Zoo.gr
- Website type: Social network service, Online games service
- Available in: Greek
- Headquarters: Athens, Greece
- Owner: Zoo Bytes
- Creators: Michalis Nafpliotis, Dimitris Mpanis, Costas Chatzikokolakis
- Website: www.zoo.gr
- Commercial: Yes
- Registration: Required
- Launched: April 22, 2004; 22 years ago
- Current status: Active

= Zoo.gr =

Greek social networking and online games website

Zoo.gr is a social networking and online games website, which is placed among the top 10 most visited sites in Greece (among people who have the Alexa toolbar installed on their browser), and is the largest Greek social networking site. The company was founded in 2004. In December 2008, Zoo claimed to have recorded a total number of 900.000 unique visitors.

==Features==

Zoo.gr has a desktop layout, i.e. users can use desktop icons and windows, similar to their desktop in Microsoft windows. They can also create an online profile (in which they can add photos and videos) and add other users to their friends list so that they can stay connected online.

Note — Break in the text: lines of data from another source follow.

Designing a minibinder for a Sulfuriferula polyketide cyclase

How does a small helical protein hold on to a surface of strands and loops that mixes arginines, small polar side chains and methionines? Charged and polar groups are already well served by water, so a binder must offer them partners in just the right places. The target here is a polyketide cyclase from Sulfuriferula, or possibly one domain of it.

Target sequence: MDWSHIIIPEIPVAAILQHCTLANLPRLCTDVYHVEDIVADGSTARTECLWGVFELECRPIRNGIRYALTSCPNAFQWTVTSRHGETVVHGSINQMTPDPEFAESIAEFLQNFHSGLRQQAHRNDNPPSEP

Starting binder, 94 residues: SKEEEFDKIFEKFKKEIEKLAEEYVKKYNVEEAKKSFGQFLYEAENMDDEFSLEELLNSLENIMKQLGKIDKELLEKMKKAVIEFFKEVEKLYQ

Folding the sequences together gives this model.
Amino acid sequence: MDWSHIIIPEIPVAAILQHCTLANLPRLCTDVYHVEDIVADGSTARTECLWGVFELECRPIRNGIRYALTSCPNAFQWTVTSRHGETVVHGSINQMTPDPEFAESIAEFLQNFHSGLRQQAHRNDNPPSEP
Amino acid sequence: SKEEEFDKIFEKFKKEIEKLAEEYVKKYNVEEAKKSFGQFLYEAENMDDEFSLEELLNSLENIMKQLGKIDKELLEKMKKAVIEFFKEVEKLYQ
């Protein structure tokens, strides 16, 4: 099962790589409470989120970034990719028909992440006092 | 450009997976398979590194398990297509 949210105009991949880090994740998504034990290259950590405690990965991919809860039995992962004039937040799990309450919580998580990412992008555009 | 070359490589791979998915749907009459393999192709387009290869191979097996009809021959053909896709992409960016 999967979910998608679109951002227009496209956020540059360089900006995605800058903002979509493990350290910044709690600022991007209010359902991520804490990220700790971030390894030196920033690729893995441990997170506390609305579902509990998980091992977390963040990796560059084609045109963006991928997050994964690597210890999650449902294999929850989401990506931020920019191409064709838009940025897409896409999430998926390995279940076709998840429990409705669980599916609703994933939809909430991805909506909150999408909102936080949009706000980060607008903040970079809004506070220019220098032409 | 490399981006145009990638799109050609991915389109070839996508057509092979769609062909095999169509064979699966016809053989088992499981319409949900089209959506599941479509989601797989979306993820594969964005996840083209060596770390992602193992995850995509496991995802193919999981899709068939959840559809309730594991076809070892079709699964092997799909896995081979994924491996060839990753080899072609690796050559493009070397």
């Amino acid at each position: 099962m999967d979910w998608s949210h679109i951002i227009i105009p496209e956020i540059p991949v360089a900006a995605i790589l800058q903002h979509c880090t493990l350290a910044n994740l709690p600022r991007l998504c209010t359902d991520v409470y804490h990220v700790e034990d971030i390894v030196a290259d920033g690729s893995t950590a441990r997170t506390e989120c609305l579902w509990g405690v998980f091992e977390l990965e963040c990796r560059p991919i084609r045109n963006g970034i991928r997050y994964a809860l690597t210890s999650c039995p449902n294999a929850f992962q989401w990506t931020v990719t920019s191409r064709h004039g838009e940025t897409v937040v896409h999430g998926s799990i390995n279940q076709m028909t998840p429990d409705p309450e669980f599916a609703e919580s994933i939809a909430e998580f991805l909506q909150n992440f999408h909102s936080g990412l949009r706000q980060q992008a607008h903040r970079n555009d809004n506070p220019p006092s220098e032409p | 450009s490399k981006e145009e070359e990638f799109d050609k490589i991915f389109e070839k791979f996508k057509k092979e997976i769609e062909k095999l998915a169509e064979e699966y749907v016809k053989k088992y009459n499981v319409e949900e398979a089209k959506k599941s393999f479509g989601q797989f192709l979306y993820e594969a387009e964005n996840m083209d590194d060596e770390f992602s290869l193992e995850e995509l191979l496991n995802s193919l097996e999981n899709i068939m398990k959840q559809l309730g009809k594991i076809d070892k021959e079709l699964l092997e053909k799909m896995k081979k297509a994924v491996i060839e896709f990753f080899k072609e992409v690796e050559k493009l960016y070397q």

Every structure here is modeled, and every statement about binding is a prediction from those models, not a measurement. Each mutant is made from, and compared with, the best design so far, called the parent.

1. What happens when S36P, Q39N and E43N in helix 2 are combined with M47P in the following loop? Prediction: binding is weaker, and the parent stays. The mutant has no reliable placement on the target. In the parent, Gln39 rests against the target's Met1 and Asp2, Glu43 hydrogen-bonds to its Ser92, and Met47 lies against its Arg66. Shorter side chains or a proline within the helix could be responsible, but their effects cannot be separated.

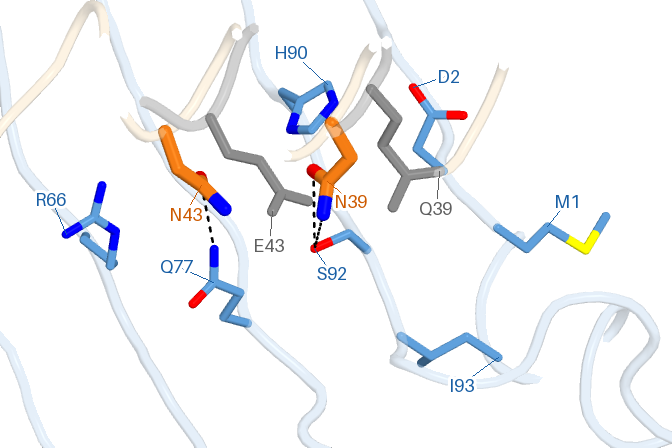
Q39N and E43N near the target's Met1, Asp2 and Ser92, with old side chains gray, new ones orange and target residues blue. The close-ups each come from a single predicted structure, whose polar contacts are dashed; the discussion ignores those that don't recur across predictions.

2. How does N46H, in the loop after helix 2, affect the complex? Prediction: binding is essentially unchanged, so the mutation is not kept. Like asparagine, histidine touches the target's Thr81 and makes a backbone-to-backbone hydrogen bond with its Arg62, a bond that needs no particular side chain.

While users are online, they can use an in-site application to exchange mails with each other, join the chat, read news through FanClubs, an internal site application which reproduced news items from various websites, or play games, either single-player or multiplayer. All games are programmed in flash and include very simple and common games like chess, crosswords, backgammon, pool table, poker, blackjack etc.

==Zoo Coins==
Zoo.gr has a kind of “currency” inside of it, which allows users to buy services such as more profile search options, profile picture in “Person of the Week” and game tournaments bet with other users.